In 2022, the Kurdish prime minister Masrour Barzani congratulated Ali al-Qaradaghi on being elected to serve as Secretary General of IUMS and becoming the first Kurd to do so. The group has also formally met with dignitaries of Tajikistan, Uzbekistan and the Islamic Emirate of Afghanistan.

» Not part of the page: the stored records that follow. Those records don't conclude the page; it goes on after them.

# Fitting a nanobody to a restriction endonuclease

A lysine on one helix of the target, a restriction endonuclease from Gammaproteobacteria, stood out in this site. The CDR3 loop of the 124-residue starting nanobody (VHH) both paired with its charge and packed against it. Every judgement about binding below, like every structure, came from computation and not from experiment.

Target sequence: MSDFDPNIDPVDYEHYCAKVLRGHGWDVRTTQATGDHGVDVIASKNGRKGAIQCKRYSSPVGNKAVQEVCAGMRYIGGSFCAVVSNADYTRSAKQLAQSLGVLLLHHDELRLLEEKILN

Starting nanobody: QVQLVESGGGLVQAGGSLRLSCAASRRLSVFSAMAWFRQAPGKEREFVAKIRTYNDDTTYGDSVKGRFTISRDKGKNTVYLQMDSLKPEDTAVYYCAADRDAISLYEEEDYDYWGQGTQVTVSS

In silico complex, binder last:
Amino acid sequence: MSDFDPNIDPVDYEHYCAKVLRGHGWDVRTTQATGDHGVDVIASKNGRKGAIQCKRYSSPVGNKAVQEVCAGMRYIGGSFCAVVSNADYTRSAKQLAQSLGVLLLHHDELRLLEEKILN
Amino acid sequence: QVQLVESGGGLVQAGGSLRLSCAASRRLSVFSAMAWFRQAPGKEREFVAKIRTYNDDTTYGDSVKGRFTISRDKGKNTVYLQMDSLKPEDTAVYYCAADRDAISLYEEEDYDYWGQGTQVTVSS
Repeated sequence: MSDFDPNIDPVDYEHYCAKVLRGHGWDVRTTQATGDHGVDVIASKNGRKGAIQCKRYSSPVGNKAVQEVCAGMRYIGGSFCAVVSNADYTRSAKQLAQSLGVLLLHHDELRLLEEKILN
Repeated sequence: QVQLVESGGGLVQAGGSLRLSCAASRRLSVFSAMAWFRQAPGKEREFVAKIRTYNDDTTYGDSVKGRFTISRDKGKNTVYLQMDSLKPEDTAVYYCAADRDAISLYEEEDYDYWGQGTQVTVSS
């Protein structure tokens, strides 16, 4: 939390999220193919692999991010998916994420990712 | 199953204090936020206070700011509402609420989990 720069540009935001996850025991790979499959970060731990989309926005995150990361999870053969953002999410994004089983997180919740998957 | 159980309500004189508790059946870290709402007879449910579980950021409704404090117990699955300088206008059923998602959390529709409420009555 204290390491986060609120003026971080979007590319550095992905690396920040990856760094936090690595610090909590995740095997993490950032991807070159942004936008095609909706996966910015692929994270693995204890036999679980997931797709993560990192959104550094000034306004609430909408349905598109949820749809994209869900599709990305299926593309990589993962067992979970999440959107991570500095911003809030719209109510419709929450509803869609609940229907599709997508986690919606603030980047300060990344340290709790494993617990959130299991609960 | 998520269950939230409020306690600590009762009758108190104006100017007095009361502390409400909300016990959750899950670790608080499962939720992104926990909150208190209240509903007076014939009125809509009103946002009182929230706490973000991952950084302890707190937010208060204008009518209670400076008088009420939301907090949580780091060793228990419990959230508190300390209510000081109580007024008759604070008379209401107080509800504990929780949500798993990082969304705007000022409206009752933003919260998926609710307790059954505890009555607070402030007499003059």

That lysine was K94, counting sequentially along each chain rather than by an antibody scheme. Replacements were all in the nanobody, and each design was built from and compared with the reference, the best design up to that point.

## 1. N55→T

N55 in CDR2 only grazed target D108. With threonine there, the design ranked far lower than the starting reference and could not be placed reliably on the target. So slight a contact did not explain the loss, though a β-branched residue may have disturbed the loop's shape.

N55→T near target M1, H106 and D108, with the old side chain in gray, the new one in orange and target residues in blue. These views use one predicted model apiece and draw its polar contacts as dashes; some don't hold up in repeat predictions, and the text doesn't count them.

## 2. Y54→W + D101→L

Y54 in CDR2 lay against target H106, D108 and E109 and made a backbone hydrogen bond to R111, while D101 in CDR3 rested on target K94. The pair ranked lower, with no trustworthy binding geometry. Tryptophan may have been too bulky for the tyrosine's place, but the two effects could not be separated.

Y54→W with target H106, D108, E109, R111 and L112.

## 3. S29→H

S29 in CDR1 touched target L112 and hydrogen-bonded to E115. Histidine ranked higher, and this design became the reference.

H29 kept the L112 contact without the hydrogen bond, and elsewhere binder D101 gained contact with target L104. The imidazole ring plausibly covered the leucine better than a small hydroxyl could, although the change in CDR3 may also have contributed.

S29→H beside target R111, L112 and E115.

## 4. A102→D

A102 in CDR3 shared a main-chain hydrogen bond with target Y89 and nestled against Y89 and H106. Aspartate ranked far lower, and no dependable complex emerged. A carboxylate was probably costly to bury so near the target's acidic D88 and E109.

IUMS leadership has also works with senior Indonesian officials and met with members of the European parliament in the past.

== Controversies ==

=== Alleged terrorism support ===
Former IUMS leader al-Qaradawi was banned from traveling to the US and the UK because of his support for Hamas. British authorities specifically denied al-Qaradawi a visa due to his willingness to "justify acts of terrorist violence or disburse views that could foster intercommunity violence". The Union of Good, a charity group headed by Yusuf al-Qaradawi, was formally designated by the US State Department as a "foreign terrorist organization".

British media also reported that al-Qaradawi held shares in al-Taqwa, a bank which was listed as a "specially designated global terrorist" by the US. CNN said that al-Taqwa "was sending money to the likes of al Qaeda and Hamas through charitable fronts".

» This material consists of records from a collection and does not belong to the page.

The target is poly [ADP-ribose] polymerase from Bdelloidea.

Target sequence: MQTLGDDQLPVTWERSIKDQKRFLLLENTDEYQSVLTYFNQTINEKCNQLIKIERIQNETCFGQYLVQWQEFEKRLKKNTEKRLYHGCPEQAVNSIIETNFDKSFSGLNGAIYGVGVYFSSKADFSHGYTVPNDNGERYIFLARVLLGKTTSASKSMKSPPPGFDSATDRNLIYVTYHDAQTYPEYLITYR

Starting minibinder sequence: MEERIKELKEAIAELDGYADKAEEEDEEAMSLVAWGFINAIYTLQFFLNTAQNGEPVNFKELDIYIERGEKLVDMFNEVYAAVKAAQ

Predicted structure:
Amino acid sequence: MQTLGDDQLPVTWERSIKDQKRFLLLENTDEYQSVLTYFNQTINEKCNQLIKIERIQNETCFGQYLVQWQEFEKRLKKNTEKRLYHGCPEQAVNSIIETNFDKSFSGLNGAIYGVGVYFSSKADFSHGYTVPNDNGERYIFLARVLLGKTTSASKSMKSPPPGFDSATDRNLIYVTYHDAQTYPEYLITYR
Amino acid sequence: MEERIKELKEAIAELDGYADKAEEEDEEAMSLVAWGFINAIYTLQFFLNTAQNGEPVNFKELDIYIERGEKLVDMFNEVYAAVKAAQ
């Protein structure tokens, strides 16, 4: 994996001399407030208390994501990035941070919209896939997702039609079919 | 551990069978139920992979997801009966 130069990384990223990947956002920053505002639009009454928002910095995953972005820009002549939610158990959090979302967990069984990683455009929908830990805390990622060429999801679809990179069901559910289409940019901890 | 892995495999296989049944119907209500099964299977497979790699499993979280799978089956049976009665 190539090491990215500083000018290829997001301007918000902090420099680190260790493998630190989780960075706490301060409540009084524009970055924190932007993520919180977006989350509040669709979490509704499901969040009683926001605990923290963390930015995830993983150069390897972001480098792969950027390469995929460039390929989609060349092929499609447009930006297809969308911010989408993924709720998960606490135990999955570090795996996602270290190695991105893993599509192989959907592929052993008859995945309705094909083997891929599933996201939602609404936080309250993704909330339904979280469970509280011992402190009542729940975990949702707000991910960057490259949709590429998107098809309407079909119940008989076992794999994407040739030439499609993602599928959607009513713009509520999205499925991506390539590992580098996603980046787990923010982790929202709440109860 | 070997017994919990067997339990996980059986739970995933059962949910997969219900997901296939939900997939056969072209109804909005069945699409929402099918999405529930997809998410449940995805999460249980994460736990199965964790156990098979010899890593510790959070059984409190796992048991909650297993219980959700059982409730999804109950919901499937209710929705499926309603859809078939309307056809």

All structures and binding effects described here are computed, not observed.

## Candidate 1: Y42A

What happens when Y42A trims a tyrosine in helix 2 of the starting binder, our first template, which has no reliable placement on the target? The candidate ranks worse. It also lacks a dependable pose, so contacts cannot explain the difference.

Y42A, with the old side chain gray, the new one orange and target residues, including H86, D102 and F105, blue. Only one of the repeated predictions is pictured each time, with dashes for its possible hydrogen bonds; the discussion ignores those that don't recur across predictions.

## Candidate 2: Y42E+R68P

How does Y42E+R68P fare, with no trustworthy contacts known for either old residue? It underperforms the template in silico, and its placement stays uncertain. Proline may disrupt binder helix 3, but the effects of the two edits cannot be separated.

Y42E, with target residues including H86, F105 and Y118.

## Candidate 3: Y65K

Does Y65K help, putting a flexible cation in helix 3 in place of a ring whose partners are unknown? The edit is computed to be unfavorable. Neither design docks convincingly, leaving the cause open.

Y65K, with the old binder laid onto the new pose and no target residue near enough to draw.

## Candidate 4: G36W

As a result of its alleged links with terrorism, several Arab countries listed IUMS as a terrorist organization. Qaradawi was issued an arrest warrant by an Egyptian court in 2012.

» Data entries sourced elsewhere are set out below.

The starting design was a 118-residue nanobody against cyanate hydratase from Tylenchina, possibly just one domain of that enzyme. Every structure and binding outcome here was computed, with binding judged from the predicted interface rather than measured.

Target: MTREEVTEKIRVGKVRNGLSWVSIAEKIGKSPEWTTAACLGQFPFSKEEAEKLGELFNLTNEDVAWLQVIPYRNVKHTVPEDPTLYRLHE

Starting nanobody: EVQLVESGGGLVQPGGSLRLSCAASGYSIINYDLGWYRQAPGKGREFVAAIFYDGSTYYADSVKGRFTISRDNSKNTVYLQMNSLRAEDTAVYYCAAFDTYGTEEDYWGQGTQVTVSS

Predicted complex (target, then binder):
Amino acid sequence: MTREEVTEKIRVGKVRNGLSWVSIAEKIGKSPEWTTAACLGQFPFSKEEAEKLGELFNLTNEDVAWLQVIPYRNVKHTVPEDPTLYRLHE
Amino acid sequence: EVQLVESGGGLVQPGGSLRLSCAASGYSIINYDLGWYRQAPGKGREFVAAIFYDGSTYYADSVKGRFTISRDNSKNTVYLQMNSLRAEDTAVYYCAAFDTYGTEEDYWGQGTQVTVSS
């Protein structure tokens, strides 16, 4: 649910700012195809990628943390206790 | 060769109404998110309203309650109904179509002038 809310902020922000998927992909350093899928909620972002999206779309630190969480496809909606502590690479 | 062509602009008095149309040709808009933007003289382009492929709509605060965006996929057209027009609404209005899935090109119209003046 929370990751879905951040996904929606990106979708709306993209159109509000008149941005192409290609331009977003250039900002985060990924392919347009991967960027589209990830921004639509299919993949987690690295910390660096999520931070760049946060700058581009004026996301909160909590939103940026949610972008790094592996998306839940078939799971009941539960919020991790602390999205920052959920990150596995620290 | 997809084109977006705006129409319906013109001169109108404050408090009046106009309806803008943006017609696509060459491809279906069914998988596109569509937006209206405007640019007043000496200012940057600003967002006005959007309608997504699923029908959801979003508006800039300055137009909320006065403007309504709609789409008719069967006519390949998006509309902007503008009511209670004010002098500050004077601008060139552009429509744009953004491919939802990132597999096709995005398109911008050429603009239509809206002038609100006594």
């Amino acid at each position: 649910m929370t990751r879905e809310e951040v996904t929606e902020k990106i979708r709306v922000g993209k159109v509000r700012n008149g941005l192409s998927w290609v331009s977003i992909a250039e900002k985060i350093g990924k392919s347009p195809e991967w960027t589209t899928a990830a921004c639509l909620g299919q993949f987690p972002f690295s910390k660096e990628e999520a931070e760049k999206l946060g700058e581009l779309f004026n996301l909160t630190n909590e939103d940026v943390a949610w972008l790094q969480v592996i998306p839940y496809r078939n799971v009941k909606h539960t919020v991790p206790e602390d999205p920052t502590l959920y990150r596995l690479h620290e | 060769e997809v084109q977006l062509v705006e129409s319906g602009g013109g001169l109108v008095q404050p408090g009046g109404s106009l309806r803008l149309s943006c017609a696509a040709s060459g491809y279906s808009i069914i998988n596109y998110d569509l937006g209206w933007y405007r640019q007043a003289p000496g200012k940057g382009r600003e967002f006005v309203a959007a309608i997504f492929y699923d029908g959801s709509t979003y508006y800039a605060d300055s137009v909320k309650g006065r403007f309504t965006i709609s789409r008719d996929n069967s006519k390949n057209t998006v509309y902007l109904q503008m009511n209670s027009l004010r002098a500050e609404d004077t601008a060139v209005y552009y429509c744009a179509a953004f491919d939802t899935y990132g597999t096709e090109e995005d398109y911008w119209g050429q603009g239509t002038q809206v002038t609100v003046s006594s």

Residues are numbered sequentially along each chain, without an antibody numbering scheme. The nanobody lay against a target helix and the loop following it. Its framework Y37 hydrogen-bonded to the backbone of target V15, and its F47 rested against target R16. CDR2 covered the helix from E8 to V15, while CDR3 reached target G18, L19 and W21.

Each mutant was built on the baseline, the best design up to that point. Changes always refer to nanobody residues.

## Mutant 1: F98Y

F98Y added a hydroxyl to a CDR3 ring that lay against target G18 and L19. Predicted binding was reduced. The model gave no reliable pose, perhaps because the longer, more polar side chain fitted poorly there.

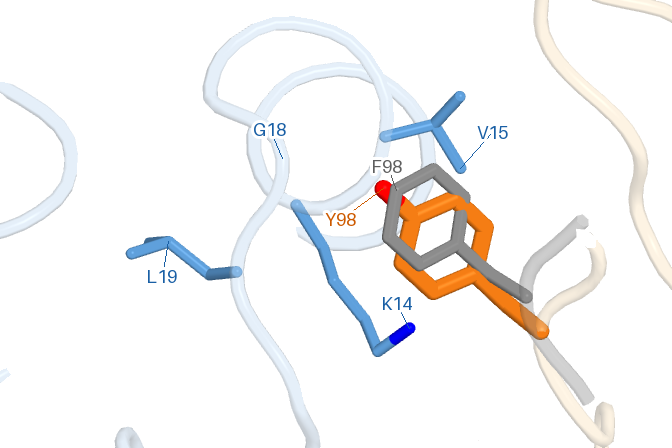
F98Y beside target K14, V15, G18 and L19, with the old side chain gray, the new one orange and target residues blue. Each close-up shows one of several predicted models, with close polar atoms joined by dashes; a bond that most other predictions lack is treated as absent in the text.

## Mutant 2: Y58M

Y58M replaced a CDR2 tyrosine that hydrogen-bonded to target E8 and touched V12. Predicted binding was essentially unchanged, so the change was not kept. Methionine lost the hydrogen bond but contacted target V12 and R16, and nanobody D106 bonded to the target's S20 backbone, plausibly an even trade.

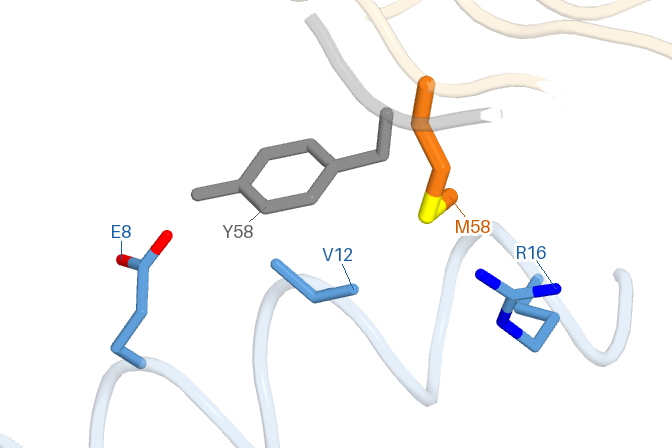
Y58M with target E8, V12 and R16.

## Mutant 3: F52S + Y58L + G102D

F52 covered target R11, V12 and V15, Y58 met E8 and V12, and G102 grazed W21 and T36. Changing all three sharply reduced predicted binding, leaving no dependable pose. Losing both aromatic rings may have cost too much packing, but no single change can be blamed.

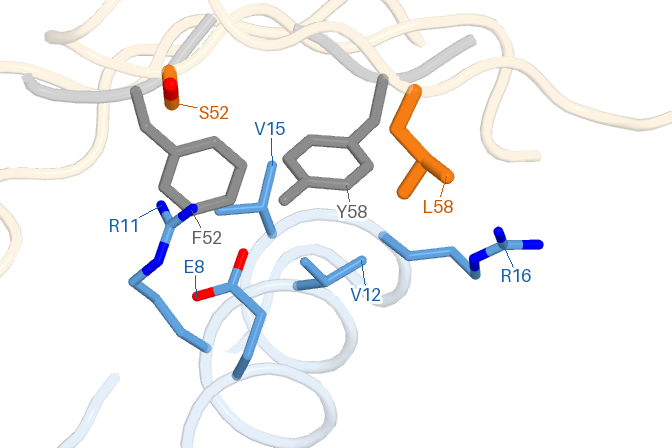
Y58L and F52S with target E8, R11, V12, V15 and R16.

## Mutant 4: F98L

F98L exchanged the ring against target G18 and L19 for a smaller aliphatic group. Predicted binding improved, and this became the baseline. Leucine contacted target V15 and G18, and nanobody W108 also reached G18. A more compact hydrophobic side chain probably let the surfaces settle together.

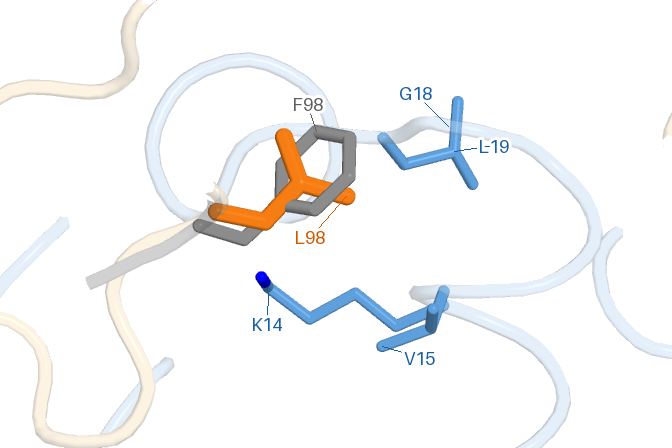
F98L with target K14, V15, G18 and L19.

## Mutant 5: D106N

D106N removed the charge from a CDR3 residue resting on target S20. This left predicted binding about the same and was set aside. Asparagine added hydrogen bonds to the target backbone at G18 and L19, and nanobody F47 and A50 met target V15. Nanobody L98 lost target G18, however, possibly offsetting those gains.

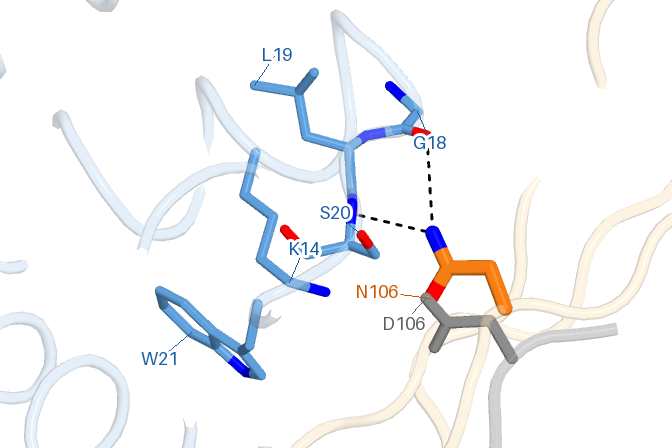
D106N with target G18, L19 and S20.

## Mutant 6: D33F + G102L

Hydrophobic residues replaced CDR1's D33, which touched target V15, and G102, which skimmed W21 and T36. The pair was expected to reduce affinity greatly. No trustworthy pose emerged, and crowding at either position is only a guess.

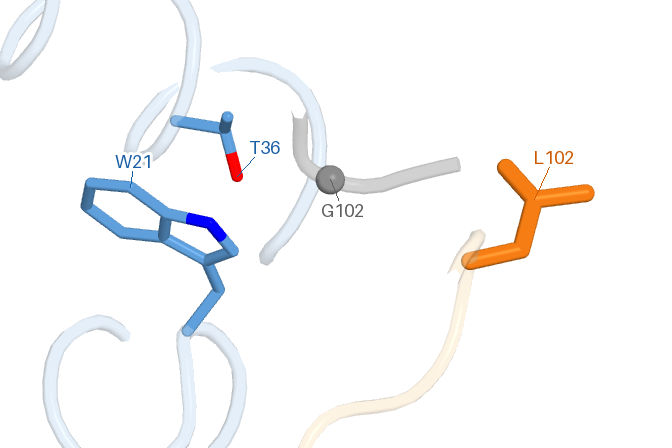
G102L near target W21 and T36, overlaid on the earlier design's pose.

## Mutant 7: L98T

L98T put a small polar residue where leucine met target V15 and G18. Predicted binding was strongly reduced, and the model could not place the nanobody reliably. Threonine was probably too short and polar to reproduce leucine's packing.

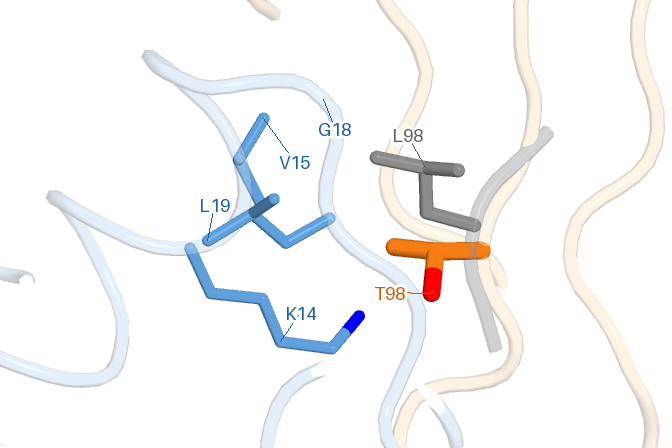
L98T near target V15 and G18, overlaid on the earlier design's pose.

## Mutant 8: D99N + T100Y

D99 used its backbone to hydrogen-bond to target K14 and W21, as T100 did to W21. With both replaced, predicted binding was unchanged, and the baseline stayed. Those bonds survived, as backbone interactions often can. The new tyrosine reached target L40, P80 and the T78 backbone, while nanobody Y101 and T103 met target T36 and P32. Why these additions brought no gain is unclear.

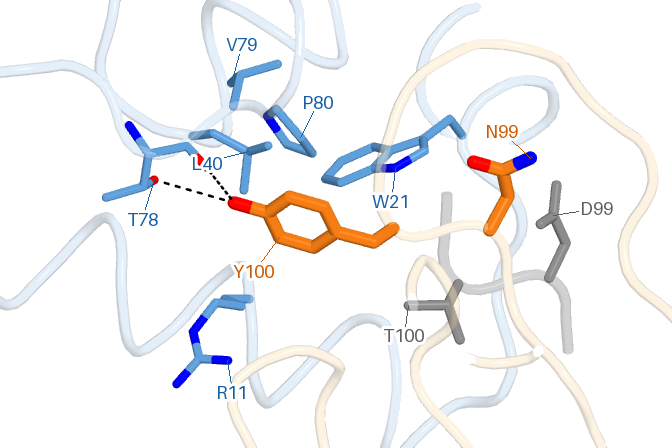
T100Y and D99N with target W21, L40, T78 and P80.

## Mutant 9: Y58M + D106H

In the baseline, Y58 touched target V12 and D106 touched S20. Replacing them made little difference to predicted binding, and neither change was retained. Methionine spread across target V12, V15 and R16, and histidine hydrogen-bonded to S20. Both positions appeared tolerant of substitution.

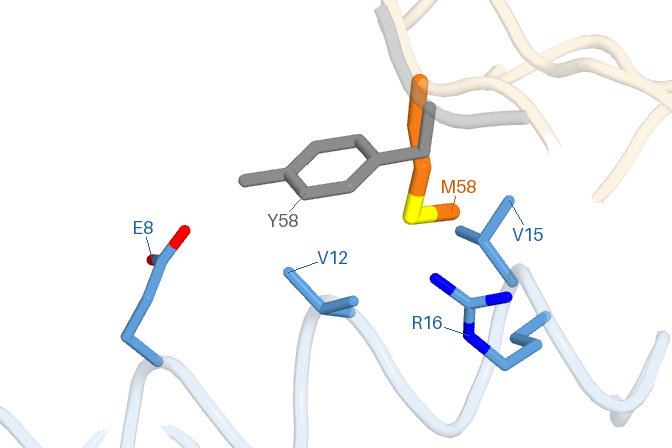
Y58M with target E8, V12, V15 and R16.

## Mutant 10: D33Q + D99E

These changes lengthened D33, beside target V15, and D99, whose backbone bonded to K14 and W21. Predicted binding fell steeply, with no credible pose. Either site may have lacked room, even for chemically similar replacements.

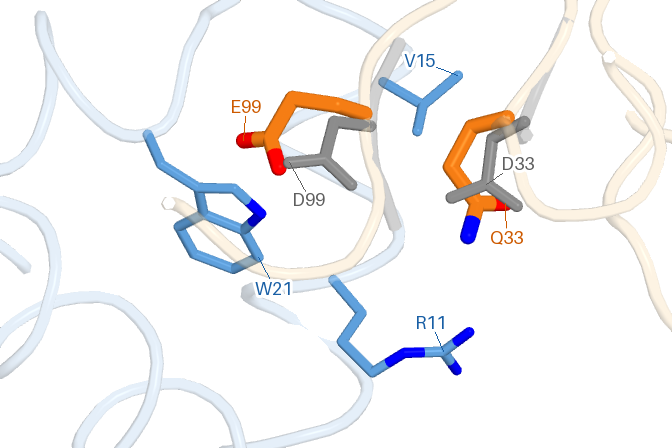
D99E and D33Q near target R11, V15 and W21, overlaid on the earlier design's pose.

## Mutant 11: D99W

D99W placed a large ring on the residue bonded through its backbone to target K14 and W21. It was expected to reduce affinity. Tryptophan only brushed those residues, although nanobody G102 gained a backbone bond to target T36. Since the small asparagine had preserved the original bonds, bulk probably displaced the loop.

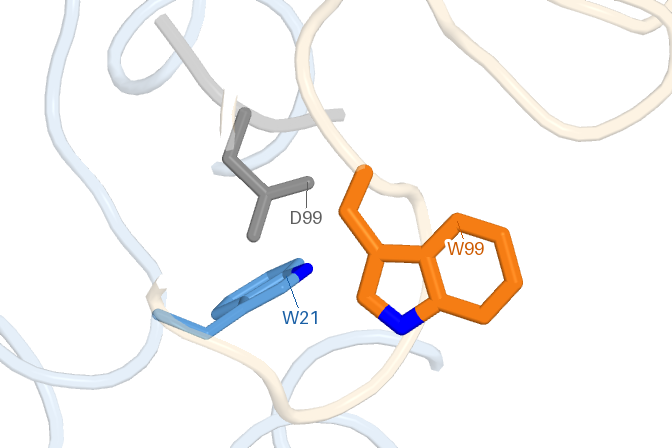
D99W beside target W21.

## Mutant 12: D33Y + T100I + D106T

=== Affiliation with the Muslim Brotherhood ===
Reuters wrote that the IUMS was "formed in 2004 mostly by clerics belonging to the Muslim Brotherhood". An academic paper published by the Center for Security Policy, said that Yusuf al-Qaradawi was a "long time Muslim Brotherhood leader, who played a key role in the international spread of the Muslim Brotherhood abroad".

According to The Jerusalem Post, Yusuf al-Qaradawi is "a central figure affiliated with the Muslim Brotherhood", adding "many consider him the supreme religious and ideological authority for the Muslim Brotherhood, although he is not officially its leader". Matthew Levitt, former FBI official, said that "Qaradawi is one of the most public figureheads of the radical wing of the Muslim Brotherhood".

The IUMS was "formed in 2004 mostly by scholars belonging to the Muslim Brotherhood".

=== Israel ===
Israeli media stated that IUMS' founder Yusuf al-Qaradawi "has often made anti-Semitic remarks".

Within the context of the Gaza war, the IUMS issued a fatwa claiming that it is a duty for all Palestinians, neighboring states and all Muslim states to intervene militarily.

==Notable past and present figures==
- Yusuf al-Qaradawi, former Chair
- Dr. Ali Mohieddin al-Qaradaghi, President
- Abdullah Bin Bayyah, Vice President
- Ahmed bin Mohammed al-Khalili (Grand Mufti of Oman), Vice President
- Ali Muhiuddin Al-Qurra Daghi, Secretary General
- Faisal Malawi
- Jamal Badawi
- Essam Al-Bashir
- Salman al-Ouda, who, as of September 2018, was Assistant Secretary of the IUMS according to a Saudi legal case against him.